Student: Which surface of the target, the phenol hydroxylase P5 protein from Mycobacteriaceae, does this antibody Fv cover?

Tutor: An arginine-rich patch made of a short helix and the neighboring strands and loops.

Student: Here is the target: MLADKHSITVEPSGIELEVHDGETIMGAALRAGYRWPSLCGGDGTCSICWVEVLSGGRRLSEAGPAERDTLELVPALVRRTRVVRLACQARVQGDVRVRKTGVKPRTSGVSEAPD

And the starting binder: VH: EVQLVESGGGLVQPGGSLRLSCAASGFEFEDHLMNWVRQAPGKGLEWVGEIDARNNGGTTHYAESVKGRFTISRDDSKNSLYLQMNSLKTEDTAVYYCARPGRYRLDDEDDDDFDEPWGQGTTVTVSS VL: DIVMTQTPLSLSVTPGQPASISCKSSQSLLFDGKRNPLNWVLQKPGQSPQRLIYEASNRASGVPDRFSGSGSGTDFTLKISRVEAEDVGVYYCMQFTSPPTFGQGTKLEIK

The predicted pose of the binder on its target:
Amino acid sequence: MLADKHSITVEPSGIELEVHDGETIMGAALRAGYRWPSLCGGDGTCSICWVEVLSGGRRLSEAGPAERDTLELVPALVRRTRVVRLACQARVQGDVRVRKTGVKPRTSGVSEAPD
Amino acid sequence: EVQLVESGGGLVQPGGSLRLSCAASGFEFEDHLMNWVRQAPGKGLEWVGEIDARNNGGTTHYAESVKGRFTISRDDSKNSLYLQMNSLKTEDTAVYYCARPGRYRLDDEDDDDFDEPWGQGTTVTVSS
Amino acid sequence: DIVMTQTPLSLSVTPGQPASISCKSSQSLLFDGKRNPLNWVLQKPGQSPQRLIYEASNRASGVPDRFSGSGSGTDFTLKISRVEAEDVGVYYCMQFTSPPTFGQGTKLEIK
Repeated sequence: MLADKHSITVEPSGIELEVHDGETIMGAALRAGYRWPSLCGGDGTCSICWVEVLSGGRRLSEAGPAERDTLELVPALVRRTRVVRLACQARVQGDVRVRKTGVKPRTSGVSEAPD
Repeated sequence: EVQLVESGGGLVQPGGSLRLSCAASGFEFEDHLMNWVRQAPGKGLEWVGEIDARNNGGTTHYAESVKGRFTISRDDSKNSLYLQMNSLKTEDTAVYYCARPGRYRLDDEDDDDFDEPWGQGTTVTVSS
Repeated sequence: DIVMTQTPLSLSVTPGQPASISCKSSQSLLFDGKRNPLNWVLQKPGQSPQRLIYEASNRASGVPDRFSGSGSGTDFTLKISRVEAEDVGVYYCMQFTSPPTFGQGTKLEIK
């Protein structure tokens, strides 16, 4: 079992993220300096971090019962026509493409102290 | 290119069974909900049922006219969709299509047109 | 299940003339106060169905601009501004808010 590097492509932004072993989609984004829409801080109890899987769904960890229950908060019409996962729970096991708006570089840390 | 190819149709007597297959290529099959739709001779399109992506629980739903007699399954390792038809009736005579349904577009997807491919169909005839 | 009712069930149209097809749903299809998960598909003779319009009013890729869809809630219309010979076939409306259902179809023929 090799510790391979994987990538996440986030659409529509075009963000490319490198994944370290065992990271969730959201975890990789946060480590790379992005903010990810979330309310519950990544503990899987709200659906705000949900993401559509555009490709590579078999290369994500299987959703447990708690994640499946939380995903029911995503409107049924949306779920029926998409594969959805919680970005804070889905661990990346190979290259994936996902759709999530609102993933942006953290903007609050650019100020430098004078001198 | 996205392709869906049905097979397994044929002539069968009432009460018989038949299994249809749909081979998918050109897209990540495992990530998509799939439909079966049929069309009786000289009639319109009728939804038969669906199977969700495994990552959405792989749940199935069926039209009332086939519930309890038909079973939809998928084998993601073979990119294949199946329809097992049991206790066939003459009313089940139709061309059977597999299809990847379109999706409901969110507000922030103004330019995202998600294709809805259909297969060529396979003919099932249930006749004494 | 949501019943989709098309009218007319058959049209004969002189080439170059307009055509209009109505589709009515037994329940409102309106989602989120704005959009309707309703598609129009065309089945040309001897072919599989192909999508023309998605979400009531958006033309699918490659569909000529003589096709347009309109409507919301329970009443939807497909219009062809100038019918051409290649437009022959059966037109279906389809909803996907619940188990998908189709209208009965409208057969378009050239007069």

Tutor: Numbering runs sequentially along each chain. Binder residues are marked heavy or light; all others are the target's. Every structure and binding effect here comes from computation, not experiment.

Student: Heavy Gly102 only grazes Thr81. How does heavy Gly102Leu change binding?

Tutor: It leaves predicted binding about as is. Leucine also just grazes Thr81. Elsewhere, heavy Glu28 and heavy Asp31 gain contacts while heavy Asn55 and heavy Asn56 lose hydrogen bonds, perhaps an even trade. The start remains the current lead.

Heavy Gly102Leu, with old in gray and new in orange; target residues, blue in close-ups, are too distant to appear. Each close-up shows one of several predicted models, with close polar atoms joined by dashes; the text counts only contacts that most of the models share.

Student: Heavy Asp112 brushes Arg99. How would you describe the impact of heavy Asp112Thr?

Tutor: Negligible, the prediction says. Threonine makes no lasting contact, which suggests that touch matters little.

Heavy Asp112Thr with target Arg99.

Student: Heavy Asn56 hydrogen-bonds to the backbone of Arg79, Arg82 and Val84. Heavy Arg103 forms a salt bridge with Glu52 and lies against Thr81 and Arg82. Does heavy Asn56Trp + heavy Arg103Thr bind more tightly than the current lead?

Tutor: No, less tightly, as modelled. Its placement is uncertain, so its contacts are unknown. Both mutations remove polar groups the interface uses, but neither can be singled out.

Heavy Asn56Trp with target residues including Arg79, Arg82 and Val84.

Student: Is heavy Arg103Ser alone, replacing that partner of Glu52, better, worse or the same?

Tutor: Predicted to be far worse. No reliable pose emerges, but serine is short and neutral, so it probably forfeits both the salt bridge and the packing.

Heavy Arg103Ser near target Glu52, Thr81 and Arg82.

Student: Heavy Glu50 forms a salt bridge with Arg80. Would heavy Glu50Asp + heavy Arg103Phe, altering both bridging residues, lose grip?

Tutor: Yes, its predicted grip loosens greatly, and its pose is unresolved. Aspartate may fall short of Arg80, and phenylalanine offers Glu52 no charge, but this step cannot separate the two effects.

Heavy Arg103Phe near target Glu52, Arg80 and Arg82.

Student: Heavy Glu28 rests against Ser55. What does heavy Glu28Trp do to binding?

## WHAT NEEDS TO BE DONE
All of the material must be reproduced exactly.

## TASK RESPONSE
Student: Which surface of the target, the phenol hydroxylase P5 protein from Mycobacteriaceae, does this antibody Fv cover?

Tutor: An arginine-rich patch made of a short helix and the neighboring strands and loops.

Student: Here is the target: MLADKHSITVEPSGIELEVHDGETIMGAALRAGYRWPSLCGGDGTCSICWVEVLSGGRRLSEAGPAERDTLELVPALVRRTRVVRLACQARVQGDVRVRKTGVKPRTSGVSEAPD

And the starting binder: VH: EVQLVESGGGLVQPGGSLRLSCAASGFEFEDHLMNWVRQAPGKGLEWVGEIDARNNGGTTHYAESVKGRFTISRDDSKNSLYLQMNSLKTEDTAVYYCARPGRYRLDDEDDDDFDEPWGQGTTVTVSS VL: DIVMTQTPLSLSVTPGQPASISCKSSQSLLFDGKRNPLNWVLQKPGQSPQRLIYEASNRASGVPDRFSGSGSGTDFTLKISRVEAEDVGVYYCMQFTSPPTFGQGTKLEIK

The predicted pose of the binder on its target:
Amino acid sequence: MLADKHSITVEPSGIELEVHDGETIMGAALRAGYRWPSLCGGDGTCSICWVEVLSGGRRLSEAGPAERDTLELVPALVRRTRVVRLACQARVQGDVRVRKTGVKPRTSGVSEAPD
Amino acid sequence: EVQLVESGGGLVQPGGSLRLSCAASGFEFEDHLMNWVRQAPGKGLEWVGEIDARNNGGTTHYAESVKGRFTISRDDSKNSLYLQMNSLKTEDTAVYYCARPGRYRLDDEDDDDFDEPWGQGTTVTVSS
Amino acid sequence: DIVMTQTPLSLSVTPGQPASISCKSSQSLLFDGKRNPLNWVLQKPGQSPQRLIYEASNRASGVPDRFSGSGSGTDFTLKISRVEAEDVGVYYCMQFTSPPTFGQGTKLEIK
Repeated sequence: MLADKHSITVEPSGIELEVHDGETIMGAALRAGYRWPSLCGGDGTCSICWVEVLSGGRRLSEAGPAERDTLELVPALVRRTRVVRLACQARVQGDVRVRKTGVKPRTSGVSEAPD
Repeated sequence: EVQLVESGGGLVQPGGSLRLSCAASGFEFEDHLMNWVRQAPGKGLEWVGEIDARNNGGTTHYAESVKGRFTISRDDSKNSLYLQMNSLKTEDTAVYYCARPGRYRLDDEDDDDFDEPWGQGTTVTVSS
Repeated sequence: DIVMTQTPLSLSVTPGQPASISCKSSQSLLFDGKRNPLNWVLQKPGQSPQRLIYEASNRASGVPDRFSGSGSGTDFTLKISRVEAEDVGVYYCMQFTSPPTFGQGTKLEIK
């Protein structure tokens, strides 16, 4: 079992993220300096971090019962026509493409102290 | 290119069974909900049922006219969709299509047109 | 299940003339106060169905601009501004808010 590097492509932004072993989609984004829409801080109890899987769904960890229950908060019409996962729970096991708006570089840390 | 190819149709007597297959290529099959739709001779399109992506629980739903007699399954390792038809009736005579349904577009997807491919169909005839 | 009712069930149209097809749903299809998960598909003779319009009013890729869809809630219309010979076939409306259902179809023929 090799510790391979994987990538996440986030659409529509075009963000490319490198994944370290065992990271969730959201975890990789946060480590790379992005903010990810979330309310519950990544503990899987709200659906705000949900993401559509555009490709590579078999290369994500299987959703447990708690994640499946939380995903029911995503409107049924949306779920029926998409594969959805919680970005804070889905661990990346190979290259994936996902759709999530609102993933942006953290903007609050650019100020430098004078001198 | 996205392709869906049905097979397994044929002539069968009432009460018989038949299994249809749909081979998918050109897209990540495992990530998509799939439909079966049929069309009786000289009639319109009728939804038969669906199977969700495994990552959405792989749940199935069926039209009332086939519930309890038909079973939809998928084998993601073979990119294949199946329809097992049991206790066939003459009313089940139709061309059977597999299809990847379109999706409901969110507000922030103004330019995202998600294709809805259909297969060529396979003919099932249930006749004494 | 949501019943989709098309009218007319058959049209004969002189080439170059307009055509209009109505589709009515037994329940409102309106989602989120704005959009309707309703598609129009065309089945040309001897072919599989192909999508023309998605979400009531958006033309699918490659569909000529003589096709347009309109409507919301329970009443939807497909219009062809100038019918051409290649437009022959059966037109279906389809909803996907619940188990998908189709209208009965409208057969378009050239007069």

Tutor: Numbering runs sequentially along each chain. Binder residues are marked heavy or light; all others are the target's. Every structure and binding effect here comes from computation, not experiment.

Student: Heavy Gly102 only grazes Thr81. How does heavy Gly102Leu change binding?

Tutor: It leaves predicted binding about as is. Leucine also just grazes Thr81. Elsewhere, heavy Glu28 and heavy Asp31 gain contacts while heavy Asn55 and heavy Asn56 lose hydrogen bonds, perhaps an even trade. The start remains the current lead.

Heavy Gly102Leu, with old in gray and new in orange; target residues, blue in close-ups, are too distant to appear. Each close-up shows one of several predicted models, with close polar atoms joined by dashes; the text counts only contacts that most of the models share.

Student: Heavy Asp112 brushes Arg99. How would you describe the impact of heavy Asp112Thr?

Tutor: Negligible, the prediction says. Threonine makes no lasting contact, which suggests that touch matters little.

Heavy Asp112Thr with target Arg99.

Student: Heavy Asn56 hydrogen-bonds to the backbone of Arg79, Arg82 and Val84. Heavy Arg103 forms a salt bridge with Glu52 and lies against Thr81 and Arg82. Does heavy Asn56Trp + heavy Arg103Thr bind more tightly than the current lead?

Tutor: No, less tightly, as modelled. Its placement is uncertain, so its contacts are unknown. Both mutations remove polar groups the interface uses, but neither can be singled out.

Heavy Asn56Trp with target residues including Arg79, Arg82 and Val84.

Student: Is heavy Arg103Ser alone, replacing that partner of Glu52, better, worse or the same?

Tutor: Predicted to be far worse. No reliable pose emerges, but serine is short and neutral, so it probably forfeits both the salt bridge and the packing.

Heavy Arg103Ser near target Glu52, Thr81 and Arg82.

Student: Heavy Glu50 forms a salt bridge with Arg80. Would heavy Glu50Asp + heavy Arg103Phe, altering both bridging residues, lose grip?

Tutor: Yes, its predicted grip loosens greatly, and its pose is unresolved. Aspartate may fall short of Arg80, and phenylalanine offers Glu52 no charge, but this step cannot separate the two effects.

Heavy Arg103Phe near target Glu52, Arg80 and Arg82.

Student: Heavy Glu28 rests against Ser55. What does heavy Glu28Trp do to binding?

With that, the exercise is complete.